Le risque juridique communautaire local, c’est maintenant !

Publié le 25/01/2017 • Par Jean-Marc Joannès • dans : Billets juridiques

EU flag
Jelle van der Wolf Fotolia
Le mécanisme permettant à l’Etat de se retourner financièrement contre des collectivités qui ont violé le droit communautaire est en place depuis le 30 décembre.

A plusieurs reprises, Arnaud Montebourg, l’ancien ministre du Redressement productif, a reconnu que certaines de ses propositions, comme la suspension unilatérale de la directive « travailleurs détachés », le « made in France » tous azimuts et la fixation d’un quota de 80 % de marchés publics réservés aux PME françaises, risquent de conduire à des sanctions infligées par la Commission européenne. « Si elle prend des mesures de sanction contre la France, “nous” paierons les amendes. […] Je préfère payer les amendes plutôt que laisser mourir l’économie française », a-t-il notamment asséné le 21 août 2016. Une savoureuse leçon de transgression du droit. Certes, la période électorale favorise les postures, mais, depuis un décret du 27 décembre 2016 (1), ce « nous », en réponse à « qui va payer ? », a trouvé son éclaircissement…

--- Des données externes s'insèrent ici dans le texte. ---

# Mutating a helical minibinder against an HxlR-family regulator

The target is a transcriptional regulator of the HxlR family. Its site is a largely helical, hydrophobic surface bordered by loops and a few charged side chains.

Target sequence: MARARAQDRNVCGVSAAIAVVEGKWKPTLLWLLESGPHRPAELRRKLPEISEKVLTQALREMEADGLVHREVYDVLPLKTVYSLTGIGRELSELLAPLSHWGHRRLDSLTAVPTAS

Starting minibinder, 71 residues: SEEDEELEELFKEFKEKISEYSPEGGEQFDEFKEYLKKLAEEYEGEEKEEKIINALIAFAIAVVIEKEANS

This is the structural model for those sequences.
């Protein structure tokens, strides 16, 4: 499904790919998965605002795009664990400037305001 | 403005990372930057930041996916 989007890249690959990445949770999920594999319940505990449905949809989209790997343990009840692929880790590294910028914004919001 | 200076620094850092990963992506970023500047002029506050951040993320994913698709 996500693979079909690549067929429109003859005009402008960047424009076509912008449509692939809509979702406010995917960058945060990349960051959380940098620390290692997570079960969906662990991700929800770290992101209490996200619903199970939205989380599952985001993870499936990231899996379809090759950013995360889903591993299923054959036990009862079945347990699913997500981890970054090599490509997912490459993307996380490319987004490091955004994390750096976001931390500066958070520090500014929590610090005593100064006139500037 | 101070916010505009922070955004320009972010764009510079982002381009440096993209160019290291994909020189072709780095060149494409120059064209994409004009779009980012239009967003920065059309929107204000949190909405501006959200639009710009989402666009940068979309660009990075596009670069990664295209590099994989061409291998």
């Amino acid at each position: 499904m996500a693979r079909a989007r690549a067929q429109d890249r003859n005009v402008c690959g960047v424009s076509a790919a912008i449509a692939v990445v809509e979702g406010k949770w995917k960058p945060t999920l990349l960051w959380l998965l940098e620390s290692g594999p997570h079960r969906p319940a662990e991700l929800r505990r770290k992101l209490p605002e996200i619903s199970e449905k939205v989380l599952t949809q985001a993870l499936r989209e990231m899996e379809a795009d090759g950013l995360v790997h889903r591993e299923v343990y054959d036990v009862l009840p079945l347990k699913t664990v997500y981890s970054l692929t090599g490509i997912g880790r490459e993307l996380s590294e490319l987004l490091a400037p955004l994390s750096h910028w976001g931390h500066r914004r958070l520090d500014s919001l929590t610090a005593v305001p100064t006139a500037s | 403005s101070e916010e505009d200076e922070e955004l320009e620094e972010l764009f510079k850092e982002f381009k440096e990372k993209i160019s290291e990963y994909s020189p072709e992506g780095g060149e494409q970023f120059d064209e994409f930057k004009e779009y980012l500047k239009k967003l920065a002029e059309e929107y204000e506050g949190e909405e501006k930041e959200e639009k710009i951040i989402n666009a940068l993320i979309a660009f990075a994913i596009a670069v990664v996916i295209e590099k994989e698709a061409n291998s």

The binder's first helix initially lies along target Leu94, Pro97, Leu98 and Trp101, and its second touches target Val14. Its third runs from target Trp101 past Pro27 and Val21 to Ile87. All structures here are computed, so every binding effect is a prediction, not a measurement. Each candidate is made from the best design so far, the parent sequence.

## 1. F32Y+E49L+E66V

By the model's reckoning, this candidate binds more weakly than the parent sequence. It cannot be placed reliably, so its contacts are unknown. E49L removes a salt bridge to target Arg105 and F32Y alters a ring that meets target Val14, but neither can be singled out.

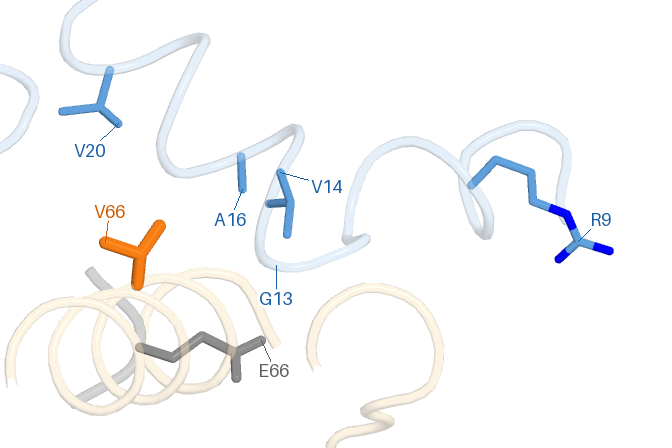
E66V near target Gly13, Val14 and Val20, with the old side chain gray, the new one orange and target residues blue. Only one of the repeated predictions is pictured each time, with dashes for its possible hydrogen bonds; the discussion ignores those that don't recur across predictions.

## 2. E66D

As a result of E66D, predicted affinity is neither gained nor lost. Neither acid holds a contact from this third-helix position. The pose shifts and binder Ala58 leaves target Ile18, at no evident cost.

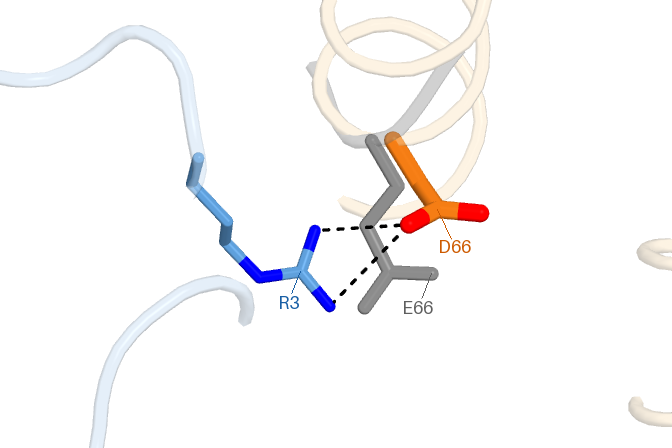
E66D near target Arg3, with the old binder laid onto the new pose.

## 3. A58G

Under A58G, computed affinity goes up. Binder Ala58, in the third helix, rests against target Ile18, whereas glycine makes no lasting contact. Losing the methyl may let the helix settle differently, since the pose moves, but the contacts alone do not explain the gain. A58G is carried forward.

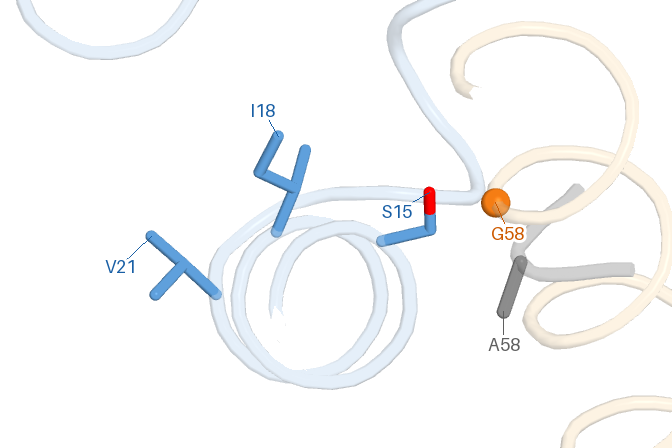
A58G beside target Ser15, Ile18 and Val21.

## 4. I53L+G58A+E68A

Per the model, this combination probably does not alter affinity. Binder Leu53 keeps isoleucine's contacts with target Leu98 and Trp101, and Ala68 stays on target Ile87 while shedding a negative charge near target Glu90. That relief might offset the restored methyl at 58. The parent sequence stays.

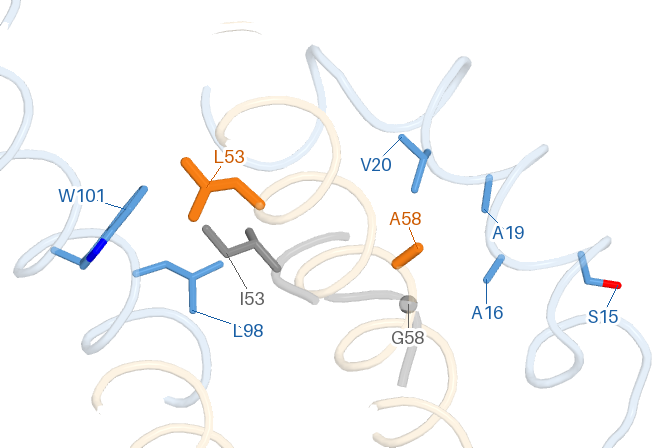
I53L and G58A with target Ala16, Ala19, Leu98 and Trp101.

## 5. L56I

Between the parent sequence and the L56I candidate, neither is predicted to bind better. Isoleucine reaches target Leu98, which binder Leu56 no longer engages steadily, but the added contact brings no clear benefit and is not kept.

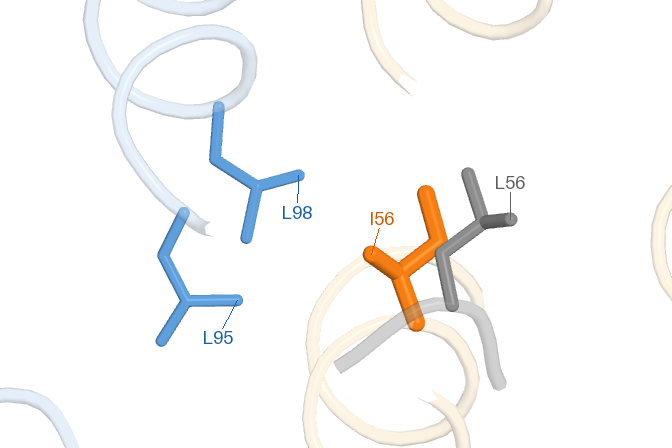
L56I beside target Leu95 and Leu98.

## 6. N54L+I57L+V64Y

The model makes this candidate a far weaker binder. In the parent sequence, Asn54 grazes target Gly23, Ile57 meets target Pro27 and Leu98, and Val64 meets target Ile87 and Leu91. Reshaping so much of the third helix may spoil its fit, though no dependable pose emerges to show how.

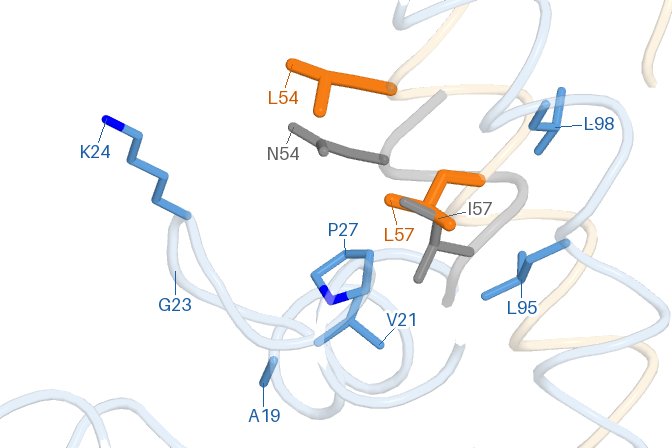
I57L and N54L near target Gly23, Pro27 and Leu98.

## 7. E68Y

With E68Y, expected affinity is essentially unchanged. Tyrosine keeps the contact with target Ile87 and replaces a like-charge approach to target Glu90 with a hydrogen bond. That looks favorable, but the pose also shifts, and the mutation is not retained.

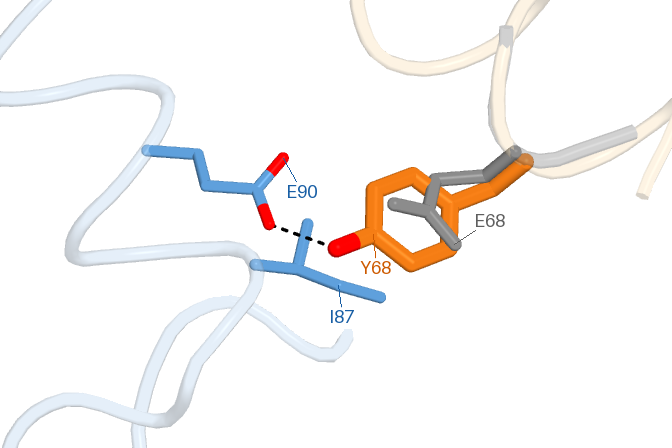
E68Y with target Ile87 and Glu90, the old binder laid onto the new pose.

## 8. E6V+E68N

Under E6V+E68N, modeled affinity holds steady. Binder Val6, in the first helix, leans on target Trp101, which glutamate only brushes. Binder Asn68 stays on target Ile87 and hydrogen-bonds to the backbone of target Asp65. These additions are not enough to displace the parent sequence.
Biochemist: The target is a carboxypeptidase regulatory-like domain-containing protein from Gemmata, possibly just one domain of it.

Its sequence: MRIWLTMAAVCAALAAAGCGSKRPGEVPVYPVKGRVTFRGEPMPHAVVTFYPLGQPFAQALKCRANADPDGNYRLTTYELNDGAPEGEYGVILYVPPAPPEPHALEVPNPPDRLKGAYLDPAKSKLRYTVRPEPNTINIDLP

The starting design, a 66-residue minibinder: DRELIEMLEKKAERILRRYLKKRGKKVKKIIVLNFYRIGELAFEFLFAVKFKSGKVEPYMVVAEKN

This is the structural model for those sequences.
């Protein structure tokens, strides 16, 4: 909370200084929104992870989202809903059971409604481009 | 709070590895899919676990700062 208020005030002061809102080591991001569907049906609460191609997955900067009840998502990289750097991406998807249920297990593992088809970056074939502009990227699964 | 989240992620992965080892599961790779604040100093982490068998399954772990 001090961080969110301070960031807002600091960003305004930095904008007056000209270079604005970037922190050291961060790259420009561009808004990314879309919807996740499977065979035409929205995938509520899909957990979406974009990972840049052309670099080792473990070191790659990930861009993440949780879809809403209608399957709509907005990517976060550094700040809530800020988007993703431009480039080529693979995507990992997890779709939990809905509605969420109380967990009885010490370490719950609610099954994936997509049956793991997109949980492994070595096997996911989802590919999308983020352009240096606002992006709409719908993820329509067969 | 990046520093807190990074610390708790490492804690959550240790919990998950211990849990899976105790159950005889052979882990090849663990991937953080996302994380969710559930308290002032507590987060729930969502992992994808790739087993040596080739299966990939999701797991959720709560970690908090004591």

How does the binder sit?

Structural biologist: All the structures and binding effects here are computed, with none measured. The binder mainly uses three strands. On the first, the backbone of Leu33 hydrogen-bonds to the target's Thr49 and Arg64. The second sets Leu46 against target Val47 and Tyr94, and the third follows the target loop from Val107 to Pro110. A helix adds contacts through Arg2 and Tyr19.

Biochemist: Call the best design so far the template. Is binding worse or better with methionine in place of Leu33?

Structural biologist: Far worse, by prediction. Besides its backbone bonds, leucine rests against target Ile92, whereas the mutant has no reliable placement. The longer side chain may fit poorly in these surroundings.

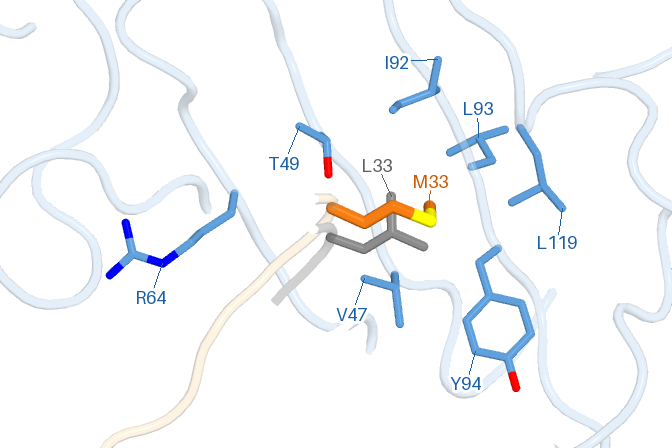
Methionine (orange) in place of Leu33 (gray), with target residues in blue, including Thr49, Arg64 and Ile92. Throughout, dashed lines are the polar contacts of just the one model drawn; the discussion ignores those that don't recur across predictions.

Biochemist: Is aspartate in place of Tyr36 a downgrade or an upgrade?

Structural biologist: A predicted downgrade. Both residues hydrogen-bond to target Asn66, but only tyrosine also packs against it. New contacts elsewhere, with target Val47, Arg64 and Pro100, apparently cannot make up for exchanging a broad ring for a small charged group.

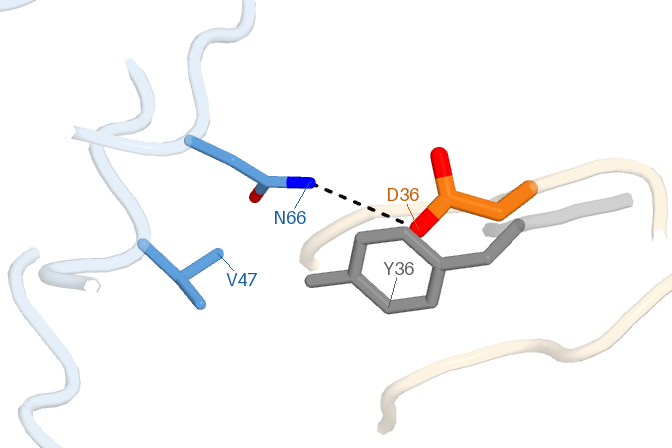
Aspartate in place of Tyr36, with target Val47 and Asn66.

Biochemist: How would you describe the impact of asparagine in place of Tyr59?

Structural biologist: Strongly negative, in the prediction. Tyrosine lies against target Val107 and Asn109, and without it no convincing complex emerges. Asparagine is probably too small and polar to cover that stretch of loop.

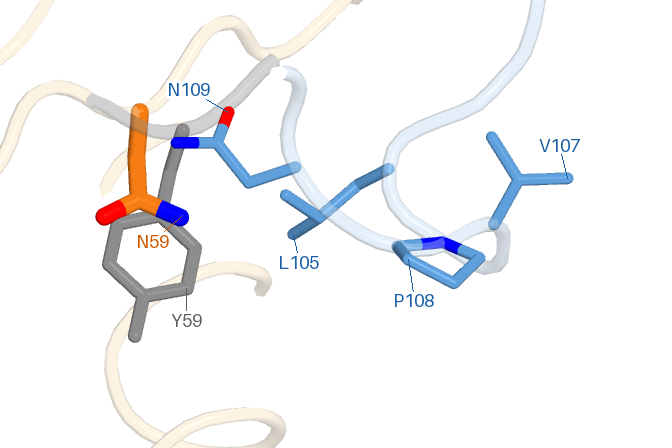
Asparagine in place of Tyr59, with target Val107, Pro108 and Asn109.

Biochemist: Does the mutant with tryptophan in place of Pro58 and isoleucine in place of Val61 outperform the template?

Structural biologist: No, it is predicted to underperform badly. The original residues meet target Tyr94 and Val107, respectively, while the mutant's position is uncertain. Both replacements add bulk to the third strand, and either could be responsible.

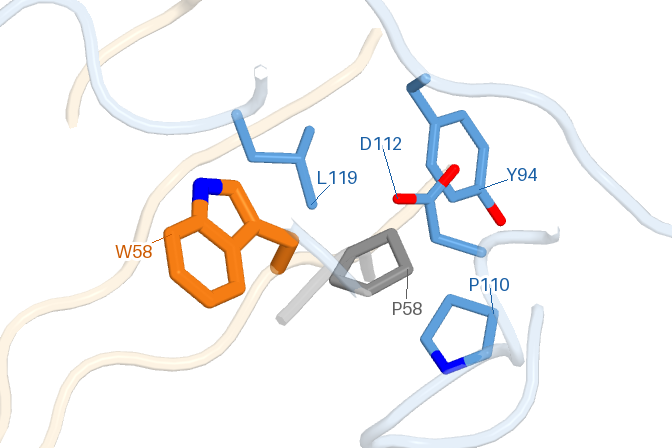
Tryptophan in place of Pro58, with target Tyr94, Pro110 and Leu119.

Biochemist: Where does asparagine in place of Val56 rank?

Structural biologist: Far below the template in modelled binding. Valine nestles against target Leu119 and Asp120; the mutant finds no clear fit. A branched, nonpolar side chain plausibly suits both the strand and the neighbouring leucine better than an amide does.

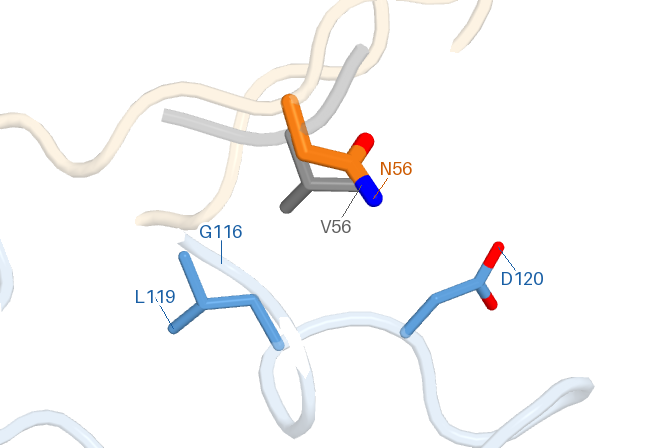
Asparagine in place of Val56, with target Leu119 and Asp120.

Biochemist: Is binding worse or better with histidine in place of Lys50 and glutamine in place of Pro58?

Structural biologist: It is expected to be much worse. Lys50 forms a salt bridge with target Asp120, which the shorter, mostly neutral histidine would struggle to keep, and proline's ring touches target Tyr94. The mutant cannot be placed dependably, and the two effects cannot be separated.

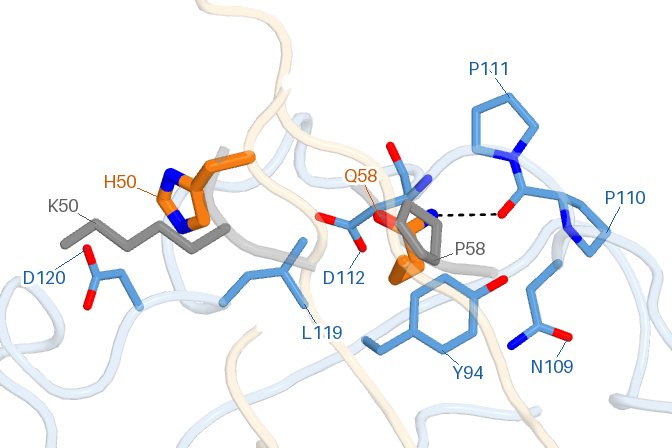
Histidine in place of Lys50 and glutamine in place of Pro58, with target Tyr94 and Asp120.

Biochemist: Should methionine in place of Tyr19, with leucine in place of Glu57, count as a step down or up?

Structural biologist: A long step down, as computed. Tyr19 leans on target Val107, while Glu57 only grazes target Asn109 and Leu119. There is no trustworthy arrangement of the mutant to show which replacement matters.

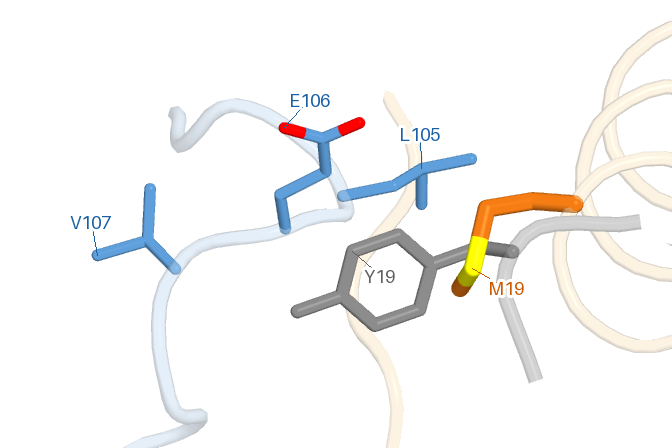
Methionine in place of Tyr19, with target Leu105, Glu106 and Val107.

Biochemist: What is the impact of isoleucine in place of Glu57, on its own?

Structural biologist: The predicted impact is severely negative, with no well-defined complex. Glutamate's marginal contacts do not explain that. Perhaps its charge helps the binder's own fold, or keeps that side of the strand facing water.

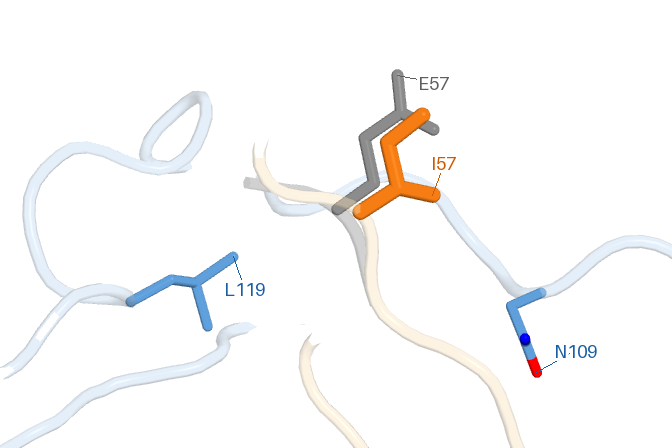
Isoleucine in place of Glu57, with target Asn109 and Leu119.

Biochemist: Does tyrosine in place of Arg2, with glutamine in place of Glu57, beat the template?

La pénalité prise en charge

La loi « Notre » (art. 112) a ajouté au code général des collectivités territoriales un article L. 1611-10 selon les termes duquel l’Etat français, lorsqu’il est condamné par la Cour de justice de l’Union européenne pour un manquement dont une ou plusieurs collectivités seraient responsables (totalement ou partiellement), peut réclamer à ces personnes une prise en charge de la pénalité financière.

La loi « Notre » prévoit également la mise en place d’une « commission consultative sur la responsabilité financière des collectivités territoriales », composée de magistrats du Conseil d’Etat, de la Cour des comptes et de représentants des collectivités territoriales. Passé dans le flot des textes publiés en masse dans les journaux officiels de fin d’année, le décret est entré en vigueur dès le 30 décembre. Il encadre les modalités d’échange d’informations entre les collectivités territoriales et l’Etat afin de préparer sa défense devant la Commission européenne et la Cour de justice de l’Union européenne.

Les représentants des collectivités sont aussi désormais connus : il s’agit des présidents de l’association Régions de France, de l’Assemblée des départements de France, de l’Assemblée des communautés de France et de l’Association des maires de France et des présidents d’intercommunalité.

Ne plus agir en « pousse‑au‑crime »

Faut-il se réjouir de l’effectivité d’une telle action récursoire ? Probablement oui. Car si une collectivité territoriale en vient à manquer à ses obligations issues du droit communautaire, il serait anormal que l’Etat français en soit seul comptable.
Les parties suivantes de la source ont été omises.